Bookstores in Cape Girardeau also have been notified about the event so that they can stock extra copies.
OK from Grisham
Grisham has given permission for the first chapter of the book to be read for broadcast and copied. Copies will be placed in the waiting rooms at doctors' and dentists' offices in hopes of enticing people to read the whole book. He has donated an autographed copy of his book "The Testament" to be given away during February.
Radio station KRCU 90.9FM and Schnucks grocery store plan a demonstration of 1950s foods in February. The university also plans to bring in a cotton farmer to talk during a discussion at the University Center.
A Web site going up in the next two weeks will provide information about discussion groups. The site will be a link from the high school's homepage, www.cape.K12.Mo.us/chs. When United We Read is completed, copies of the book will be collected and sent to another city wanting to read together.
The project has been endorsed by the city's Vision 2020 program. Beginning Jan. 14, Vision 2020 committee members will be available to speak to service clubs about United We Read. Guidelines will be provided to anyone who wants to be a discussion leader.
Spradling said she readily agreed to lead a discussion because she and Jorgensen have known each other since high school and because she admires the librarian's zeal.
"It seemed like a perfect opportunity to encourage people to read," she said.
Spradling, who is married to Cape Girardeau Mayor Al Spradling III, loves reading. "I used to read ravenously, but as I've gotten older I've gotten a little bit more selective," she said. A number of Grisham books have been on her reading list.
Those looking for another Grisham legal thriller in "A Painted House" might be disappointed. No lawyers appear in the book. Instead, it is based on the writer's own boyhood in Black Oak and family stories he says may or may not be true.
Jorgensen calls the book "a snapshot of life in 1952."
"It takes you back to a time in Middle America that was calmer, when family was the center of the universe."
Luke has dreams and secrets from his parents. Everyone can relate to that childhood reality, Jorgensen says.
Organizers of United We Read chose "A Painted House" because they wanted a book by a living Southern author and a book that appeals to many different generations. It also covers territory familiar to most Southeast Missourians, from a family trip to Kennett to Luke's love for the St. Louis Cardinals to the St. Francis River that winds its way through the book.
Jorgensen has invited Grisham to come to Cape Girardeau during February but he has not yet responded. She's been told he's in his attic in Virginia finishing his next novel.
Pushes many buttons
Bill Springer, an English teacher at the high school, led a trial discussion group for students in November. He is about the same age an actual Luke would be now, so the time and place it evokes are memories for him. "I knew all those people," he says.
But the book has universal appeal.
"It pushes a lot of buttons," Springer said. "The 18-year-olds got it."

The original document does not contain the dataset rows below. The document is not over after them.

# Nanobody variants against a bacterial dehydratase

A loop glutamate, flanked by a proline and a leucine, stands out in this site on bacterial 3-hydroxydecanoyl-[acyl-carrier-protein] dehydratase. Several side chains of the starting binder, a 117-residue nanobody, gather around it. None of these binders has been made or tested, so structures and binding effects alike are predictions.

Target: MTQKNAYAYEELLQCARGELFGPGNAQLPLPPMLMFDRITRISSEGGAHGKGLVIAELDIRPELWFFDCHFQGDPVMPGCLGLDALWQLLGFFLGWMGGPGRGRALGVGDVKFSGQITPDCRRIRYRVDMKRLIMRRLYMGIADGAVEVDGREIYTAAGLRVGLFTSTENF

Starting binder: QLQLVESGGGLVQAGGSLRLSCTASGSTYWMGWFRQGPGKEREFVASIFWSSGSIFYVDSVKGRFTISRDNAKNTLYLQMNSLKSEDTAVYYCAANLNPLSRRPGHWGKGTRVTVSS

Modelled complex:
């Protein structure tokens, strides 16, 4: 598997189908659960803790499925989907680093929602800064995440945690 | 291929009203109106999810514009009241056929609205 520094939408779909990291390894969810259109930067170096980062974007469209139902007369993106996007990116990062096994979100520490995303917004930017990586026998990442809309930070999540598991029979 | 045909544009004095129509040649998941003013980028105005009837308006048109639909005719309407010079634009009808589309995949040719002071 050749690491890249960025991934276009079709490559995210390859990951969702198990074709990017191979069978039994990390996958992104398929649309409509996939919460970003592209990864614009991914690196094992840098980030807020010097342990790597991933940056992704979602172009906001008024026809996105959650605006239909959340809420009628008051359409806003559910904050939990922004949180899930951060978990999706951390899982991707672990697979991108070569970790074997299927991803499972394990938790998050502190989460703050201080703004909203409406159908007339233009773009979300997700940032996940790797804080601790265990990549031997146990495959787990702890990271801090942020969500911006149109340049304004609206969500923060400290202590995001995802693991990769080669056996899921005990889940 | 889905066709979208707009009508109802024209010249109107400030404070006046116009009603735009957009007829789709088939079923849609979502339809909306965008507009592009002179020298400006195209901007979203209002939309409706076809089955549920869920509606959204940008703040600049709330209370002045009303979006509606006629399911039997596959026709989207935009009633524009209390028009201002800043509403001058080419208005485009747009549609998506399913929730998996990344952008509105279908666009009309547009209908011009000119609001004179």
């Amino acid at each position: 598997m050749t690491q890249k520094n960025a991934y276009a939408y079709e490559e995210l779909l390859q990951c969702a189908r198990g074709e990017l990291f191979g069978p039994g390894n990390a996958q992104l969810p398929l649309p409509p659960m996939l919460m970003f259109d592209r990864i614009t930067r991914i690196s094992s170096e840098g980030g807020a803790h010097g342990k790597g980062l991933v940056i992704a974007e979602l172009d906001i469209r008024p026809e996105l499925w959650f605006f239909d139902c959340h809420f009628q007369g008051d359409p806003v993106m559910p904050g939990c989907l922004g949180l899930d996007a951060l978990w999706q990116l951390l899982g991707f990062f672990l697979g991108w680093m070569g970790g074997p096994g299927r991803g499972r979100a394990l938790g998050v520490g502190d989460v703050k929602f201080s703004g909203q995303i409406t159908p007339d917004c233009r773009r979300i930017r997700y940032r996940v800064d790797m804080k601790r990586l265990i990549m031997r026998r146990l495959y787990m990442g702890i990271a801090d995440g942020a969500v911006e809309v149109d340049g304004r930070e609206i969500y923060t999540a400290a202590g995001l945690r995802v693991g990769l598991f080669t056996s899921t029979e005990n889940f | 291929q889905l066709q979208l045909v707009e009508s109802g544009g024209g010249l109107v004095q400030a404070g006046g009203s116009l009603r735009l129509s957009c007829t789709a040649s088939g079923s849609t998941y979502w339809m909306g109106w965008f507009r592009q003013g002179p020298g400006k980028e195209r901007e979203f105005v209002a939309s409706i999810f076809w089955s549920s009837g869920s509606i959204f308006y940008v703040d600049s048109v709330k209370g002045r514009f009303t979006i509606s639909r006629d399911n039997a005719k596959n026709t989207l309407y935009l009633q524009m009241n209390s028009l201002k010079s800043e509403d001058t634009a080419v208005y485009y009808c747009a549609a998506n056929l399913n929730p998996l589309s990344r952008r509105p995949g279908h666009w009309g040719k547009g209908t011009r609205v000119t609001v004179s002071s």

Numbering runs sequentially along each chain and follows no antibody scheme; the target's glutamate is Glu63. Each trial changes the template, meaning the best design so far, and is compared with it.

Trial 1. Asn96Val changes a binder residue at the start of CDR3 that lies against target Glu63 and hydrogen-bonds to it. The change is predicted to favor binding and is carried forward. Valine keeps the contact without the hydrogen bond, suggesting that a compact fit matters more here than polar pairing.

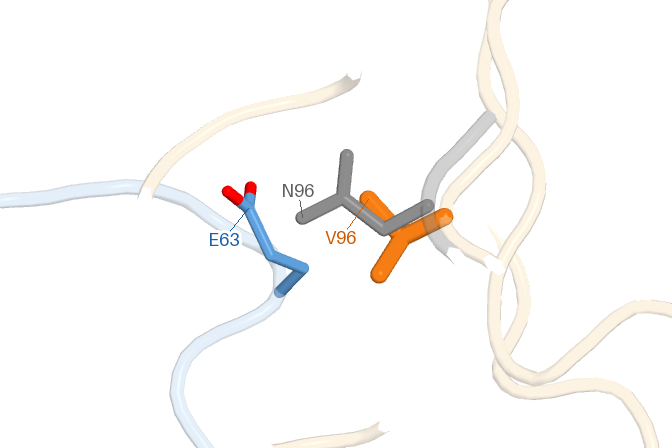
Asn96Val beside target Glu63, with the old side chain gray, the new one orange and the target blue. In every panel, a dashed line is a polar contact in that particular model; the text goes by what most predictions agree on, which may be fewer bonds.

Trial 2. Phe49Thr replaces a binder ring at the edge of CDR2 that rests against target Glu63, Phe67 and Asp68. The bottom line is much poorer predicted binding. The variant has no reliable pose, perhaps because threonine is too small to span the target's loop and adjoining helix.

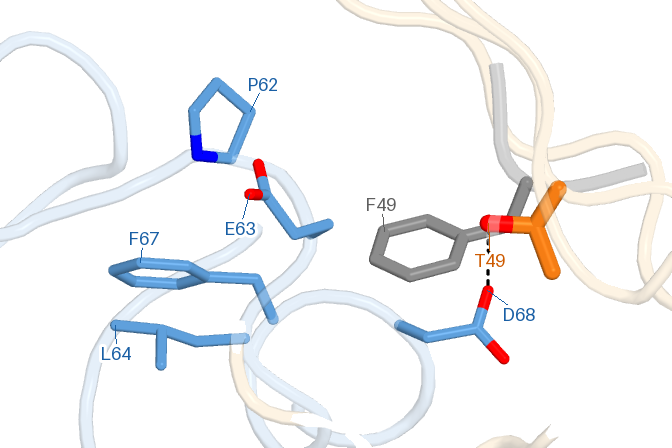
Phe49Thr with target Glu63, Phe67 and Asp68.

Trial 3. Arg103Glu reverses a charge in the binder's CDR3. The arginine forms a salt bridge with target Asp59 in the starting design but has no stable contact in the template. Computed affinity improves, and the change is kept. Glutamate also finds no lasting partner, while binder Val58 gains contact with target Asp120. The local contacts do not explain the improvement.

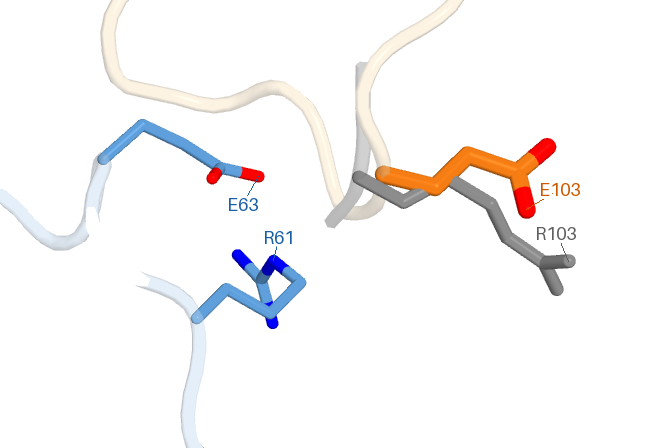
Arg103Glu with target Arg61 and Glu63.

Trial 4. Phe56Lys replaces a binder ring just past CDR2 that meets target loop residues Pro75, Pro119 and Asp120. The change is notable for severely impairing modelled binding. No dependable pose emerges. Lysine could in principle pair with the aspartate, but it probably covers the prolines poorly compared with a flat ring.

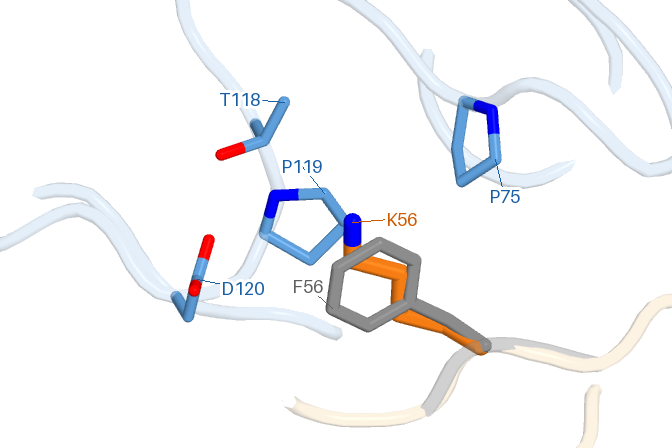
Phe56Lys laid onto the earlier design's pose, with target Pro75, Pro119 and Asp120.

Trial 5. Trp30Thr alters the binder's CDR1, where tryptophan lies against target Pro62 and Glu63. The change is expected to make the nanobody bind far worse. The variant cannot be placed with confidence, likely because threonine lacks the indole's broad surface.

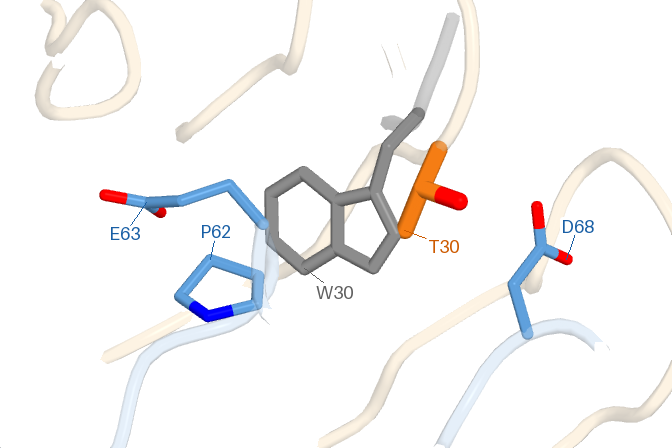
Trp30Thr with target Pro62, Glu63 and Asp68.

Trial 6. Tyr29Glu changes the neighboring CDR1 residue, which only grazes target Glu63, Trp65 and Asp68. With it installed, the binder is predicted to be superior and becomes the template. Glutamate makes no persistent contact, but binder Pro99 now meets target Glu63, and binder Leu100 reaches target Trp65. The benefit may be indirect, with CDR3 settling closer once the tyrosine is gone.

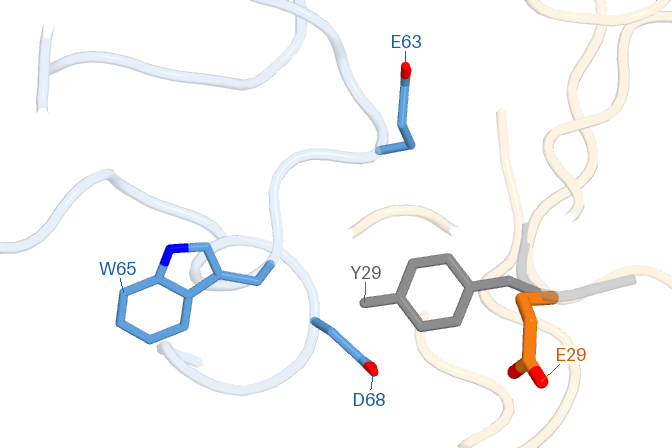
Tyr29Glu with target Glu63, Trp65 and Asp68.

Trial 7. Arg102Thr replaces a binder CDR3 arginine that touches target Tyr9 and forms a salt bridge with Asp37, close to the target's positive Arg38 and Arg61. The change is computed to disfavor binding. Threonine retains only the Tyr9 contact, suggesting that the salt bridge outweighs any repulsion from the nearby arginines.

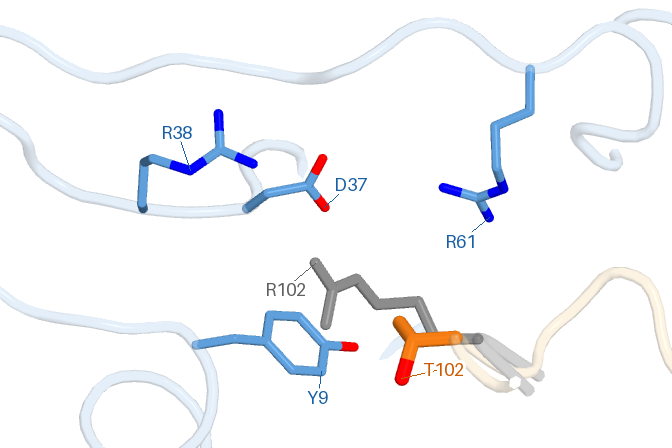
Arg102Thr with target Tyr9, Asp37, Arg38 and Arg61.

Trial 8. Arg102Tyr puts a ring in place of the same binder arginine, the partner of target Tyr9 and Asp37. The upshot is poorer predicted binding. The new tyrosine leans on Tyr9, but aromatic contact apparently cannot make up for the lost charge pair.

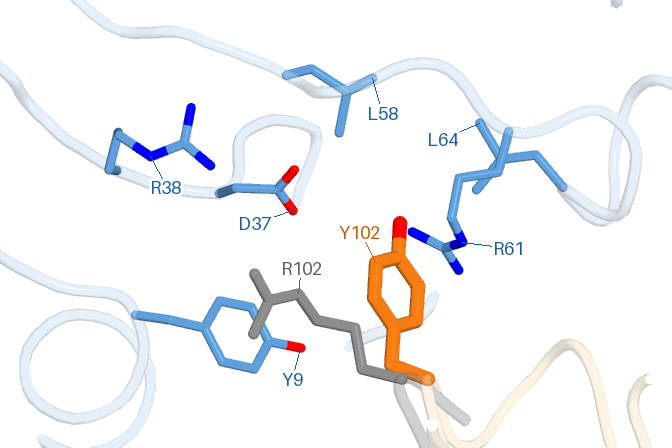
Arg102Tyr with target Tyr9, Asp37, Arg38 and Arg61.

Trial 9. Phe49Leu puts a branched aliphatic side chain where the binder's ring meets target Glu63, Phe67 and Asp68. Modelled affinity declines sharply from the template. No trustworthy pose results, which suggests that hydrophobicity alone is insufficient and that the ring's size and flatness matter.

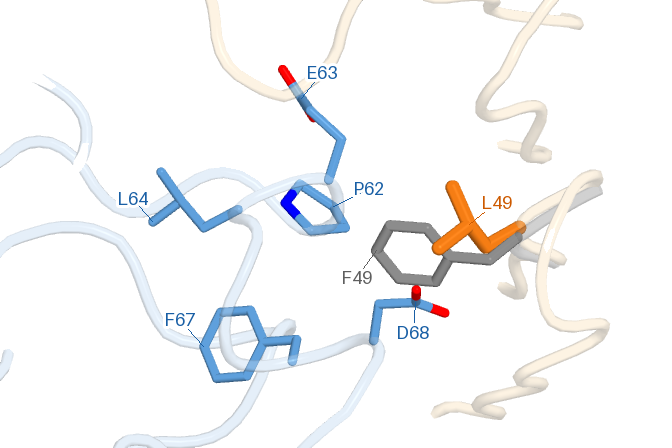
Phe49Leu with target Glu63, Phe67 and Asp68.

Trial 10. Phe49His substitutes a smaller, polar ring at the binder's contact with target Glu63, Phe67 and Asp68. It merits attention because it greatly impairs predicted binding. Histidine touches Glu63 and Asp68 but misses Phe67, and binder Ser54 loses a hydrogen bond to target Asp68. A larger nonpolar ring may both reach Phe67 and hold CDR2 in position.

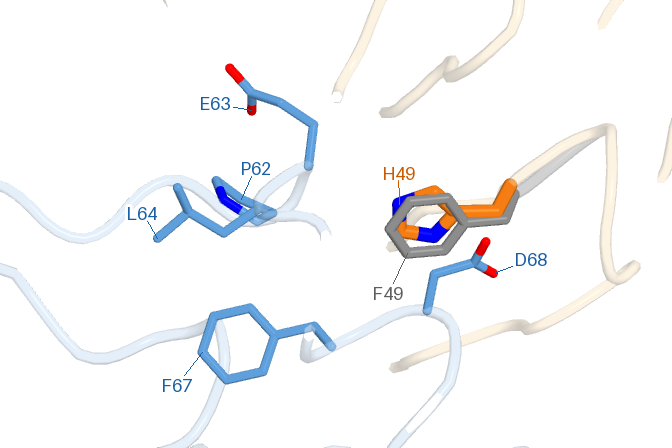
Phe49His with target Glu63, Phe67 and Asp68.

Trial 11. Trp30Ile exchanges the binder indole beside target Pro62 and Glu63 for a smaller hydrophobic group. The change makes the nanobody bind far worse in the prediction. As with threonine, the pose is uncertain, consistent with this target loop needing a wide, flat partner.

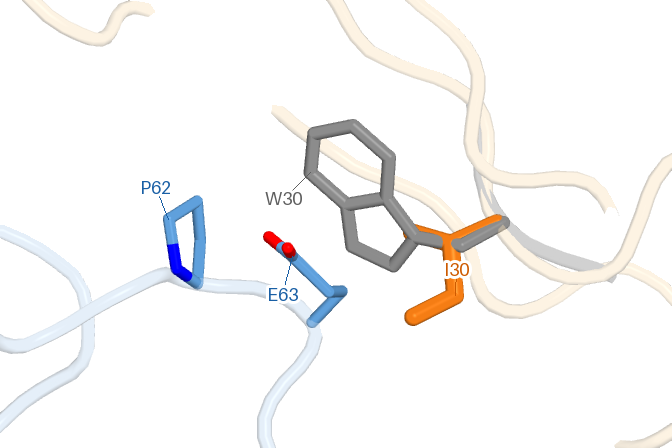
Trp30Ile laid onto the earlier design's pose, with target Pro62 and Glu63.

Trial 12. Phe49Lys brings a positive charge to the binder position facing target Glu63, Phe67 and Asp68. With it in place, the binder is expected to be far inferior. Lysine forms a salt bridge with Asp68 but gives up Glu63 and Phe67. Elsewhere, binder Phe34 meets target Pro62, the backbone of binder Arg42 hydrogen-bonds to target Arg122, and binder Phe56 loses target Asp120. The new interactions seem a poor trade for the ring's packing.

Getting people in a city to read the same book at the same time will have a unifying effect, Jorgensen expects. "I want people in Cape Girardeau to talk about it in the grocery story. I would like to hear conversations about reading."
Springer says it doesn't matter whether people like the book or not. In fact, he's looking forward to hearing what people who don't like it have to say.
"It's a starting place to converse," he says.